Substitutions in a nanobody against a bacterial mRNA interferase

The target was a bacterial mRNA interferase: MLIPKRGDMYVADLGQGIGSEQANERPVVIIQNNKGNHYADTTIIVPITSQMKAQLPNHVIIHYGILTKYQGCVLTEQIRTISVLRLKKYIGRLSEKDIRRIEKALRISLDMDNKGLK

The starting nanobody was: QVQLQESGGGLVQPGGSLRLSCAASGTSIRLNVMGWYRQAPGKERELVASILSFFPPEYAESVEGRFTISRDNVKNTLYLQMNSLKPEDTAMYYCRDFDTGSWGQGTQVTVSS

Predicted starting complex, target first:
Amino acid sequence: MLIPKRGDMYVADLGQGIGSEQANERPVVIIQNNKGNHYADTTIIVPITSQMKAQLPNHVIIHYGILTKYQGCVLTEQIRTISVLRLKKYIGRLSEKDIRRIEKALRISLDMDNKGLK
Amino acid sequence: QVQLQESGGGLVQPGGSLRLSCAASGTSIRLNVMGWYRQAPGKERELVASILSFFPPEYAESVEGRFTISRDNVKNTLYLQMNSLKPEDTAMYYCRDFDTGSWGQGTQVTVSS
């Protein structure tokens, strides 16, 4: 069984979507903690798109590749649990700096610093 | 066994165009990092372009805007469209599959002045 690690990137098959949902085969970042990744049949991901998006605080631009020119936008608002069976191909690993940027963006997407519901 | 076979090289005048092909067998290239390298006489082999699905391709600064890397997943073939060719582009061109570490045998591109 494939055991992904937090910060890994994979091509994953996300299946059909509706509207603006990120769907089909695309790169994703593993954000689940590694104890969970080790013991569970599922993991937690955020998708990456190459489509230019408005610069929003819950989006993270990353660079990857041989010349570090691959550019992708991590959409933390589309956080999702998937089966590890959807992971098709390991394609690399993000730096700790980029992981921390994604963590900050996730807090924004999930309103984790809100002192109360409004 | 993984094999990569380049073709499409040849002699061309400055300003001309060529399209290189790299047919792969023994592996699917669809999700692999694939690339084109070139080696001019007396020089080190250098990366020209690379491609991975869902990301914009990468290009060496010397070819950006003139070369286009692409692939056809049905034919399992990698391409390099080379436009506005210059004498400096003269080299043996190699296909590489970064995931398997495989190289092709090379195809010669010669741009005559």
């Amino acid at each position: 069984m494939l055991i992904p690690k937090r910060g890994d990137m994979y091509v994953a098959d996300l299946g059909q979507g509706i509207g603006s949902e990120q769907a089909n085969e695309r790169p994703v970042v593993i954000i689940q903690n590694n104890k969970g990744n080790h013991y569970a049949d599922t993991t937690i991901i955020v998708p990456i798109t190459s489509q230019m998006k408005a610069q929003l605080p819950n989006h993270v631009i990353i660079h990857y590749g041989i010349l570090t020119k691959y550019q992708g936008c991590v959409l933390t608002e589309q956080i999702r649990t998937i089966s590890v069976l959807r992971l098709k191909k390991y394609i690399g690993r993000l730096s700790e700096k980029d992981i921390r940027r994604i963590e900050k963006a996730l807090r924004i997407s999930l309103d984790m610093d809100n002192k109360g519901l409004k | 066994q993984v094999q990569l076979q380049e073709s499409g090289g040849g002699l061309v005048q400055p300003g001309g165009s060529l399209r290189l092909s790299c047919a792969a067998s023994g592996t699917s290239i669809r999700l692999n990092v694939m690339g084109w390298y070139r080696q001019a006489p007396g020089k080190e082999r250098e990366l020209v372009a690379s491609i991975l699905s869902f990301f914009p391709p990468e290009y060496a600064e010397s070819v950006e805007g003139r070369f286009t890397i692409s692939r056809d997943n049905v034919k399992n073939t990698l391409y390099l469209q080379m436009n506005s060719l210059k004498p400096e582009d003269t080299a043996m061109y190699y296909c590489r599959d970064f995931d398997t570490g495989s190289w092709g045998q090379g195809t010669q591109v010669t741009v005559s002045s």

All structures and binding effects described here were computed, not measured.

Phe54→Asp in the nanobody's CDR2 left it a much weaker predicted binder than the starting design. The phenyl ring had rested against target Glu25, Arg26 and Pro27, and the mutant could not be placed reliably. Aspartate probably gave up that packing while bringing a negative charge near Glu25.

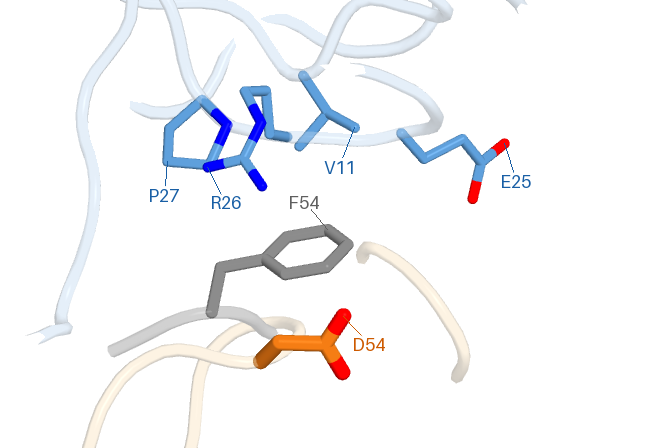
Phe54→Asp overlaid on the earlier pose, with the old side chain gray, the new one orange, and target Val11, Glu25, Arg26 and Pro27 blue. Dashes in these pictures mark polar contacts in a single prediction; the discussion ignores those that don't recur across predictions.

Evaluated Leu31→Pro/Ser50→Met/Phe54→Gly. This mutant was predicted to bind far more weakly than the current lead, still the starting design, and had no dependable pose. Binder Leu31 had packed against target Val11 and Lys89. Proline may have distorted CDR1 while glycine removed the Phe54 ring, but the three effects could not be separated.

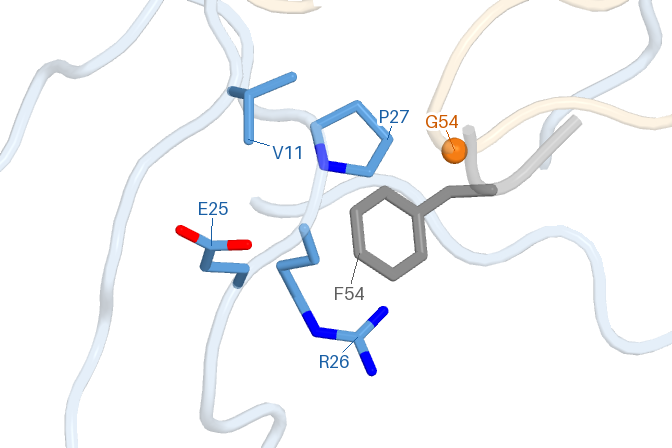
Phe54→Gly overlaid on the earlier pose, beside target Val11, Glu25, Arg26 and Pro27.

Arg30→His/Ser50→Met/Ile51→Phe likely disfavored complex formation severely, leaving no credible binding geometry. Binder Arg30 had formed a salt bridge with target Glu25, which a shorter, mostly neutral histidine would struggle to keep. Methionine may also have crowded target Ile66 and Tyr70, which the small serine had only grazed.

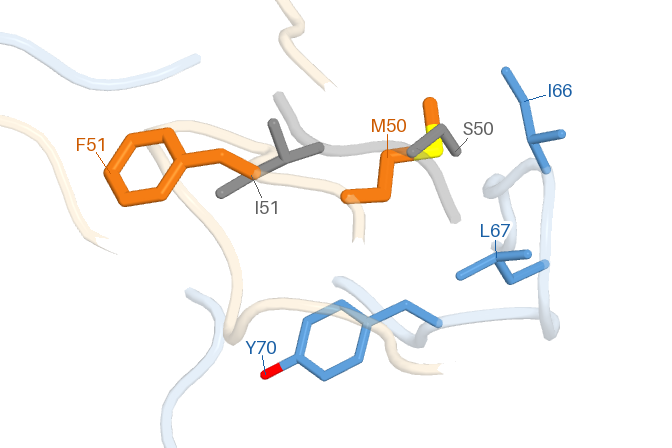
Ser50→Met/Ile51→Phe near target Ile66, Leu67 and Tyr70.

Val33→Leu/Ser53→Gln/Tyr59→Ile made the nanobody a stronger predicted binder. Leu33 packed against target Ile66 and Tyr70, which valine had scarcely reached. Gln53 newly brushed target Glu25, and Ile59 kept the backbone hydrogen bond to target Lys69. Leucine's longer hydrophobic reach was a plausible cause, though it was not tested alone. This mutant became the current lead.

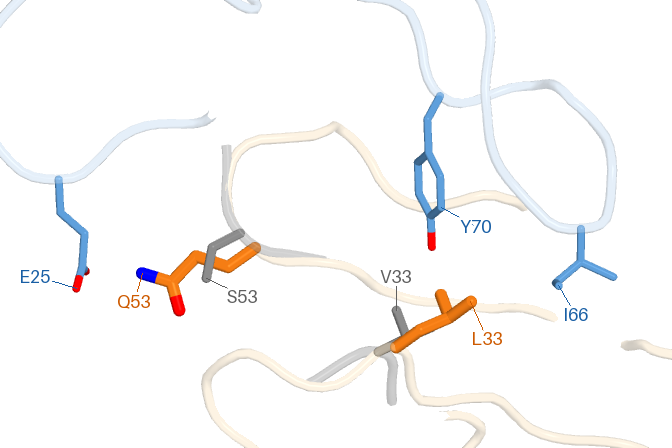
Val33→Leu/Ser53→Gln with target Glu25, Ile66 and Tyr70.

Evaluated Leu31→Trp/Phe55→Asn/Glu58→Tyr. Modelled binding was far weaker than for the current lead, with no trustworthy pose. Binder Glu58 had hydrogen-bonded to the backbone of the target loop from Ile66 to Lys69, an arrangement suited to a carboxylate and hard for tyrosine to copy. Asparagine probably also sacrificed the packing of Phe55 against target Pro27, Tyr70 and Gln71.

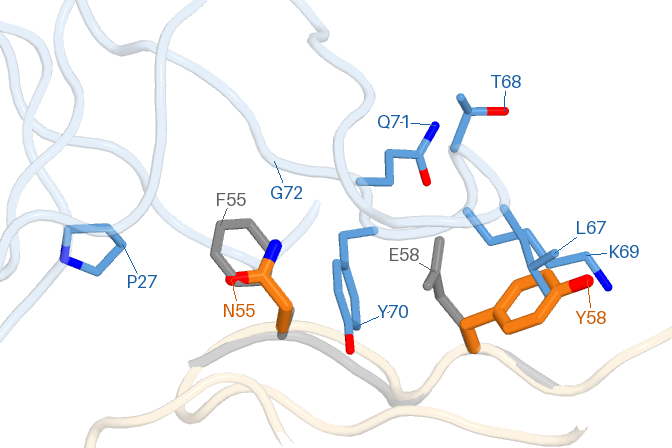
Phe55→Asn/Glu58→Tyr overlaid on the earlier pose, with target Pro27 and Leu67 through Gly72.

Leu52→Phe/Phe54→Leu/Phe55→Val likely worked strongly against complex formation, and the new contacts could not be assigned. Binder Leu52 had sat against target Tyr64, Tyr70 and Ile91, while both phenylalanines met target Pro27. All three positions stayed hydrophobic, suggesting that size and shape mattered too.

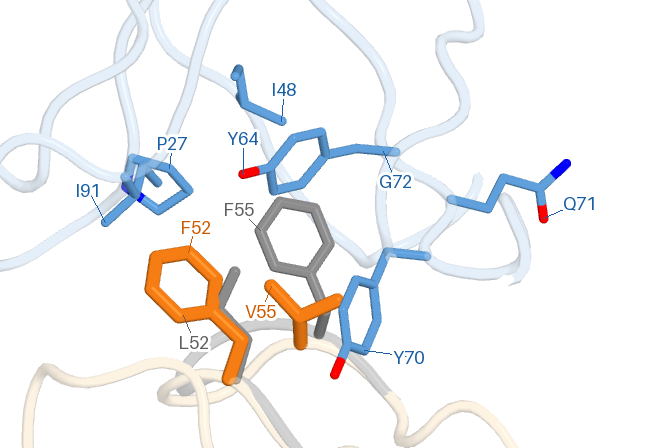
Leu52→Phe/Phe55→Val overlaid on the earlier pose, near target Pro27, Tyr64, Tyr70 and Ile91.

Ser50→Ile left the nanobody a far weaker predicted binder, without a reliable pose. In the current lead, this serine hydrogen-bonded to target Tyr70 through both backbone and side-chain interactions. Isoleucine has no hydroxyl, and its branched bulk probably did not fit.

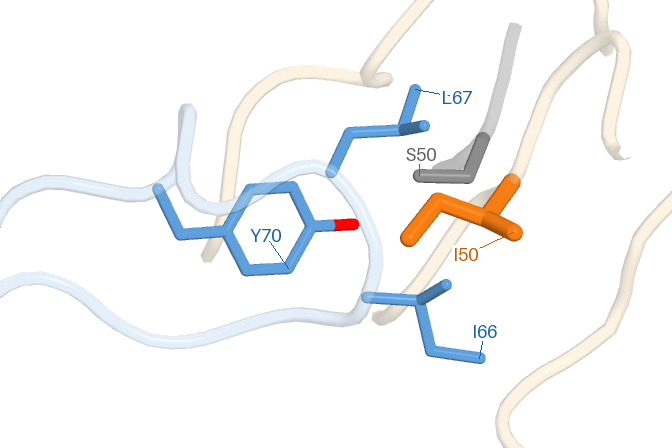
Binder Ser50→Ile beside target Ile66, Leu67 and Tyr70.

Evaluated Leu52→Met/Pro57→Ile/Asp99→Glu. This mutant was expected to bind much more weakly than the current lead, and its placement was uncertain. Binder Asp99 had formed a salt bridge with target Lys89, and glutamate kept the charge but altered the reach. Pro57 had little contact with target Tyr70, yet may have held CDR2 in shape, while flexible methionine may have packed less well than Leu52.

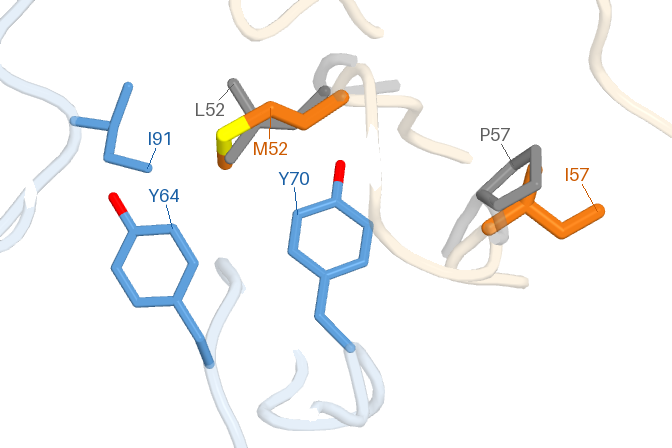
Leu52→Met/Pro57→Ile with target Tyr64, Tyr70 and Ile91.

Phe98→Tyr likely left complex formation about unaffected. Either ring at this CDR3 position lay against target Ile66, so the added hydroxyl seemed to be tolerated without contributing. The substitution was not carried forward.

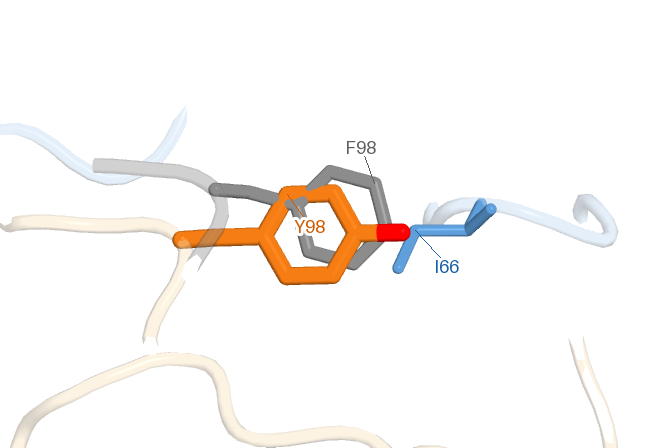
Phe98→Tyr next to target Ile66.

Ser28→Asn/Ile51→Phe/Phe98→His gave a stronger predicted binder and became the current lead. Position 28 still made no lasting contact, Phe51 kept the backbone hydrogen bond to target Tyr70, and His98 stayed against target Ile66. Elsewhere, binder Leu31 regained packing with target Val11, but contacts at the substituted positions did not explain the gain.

++++++++

WHAT TO PRODUCE:
Please give back the records exactly as written, beginning at the first line and including the line that holds "Predicted starting complex, target" as the last.

OUTPUT OF THE TASK:
Substitutions in a nanobody against a bacterial mRNA interferase

The target was a bacterial mRNA interferase: MLIPKRGDMYVADLGQGIGSEQANERPVVIIQNNKGNHYADTTIIVPITSQMKAQLPNHVIIHYGILTKYQGCVLTEQIRTISVLRLKKYIGRLSEKDIRRIEKALRISLDMDNKGLK

The starting nanobody was: QVQLQESGGGLVQPGGSLRLSCAASGTSIRLNVMGWYRQAPGKERELVASILSFFPPEYAESVEGRFTISRDNVKNTLYLQMNSLKPEDTAMYYCRDFDTGSWGQGTQVTVSS

Predicted starting complex, target first:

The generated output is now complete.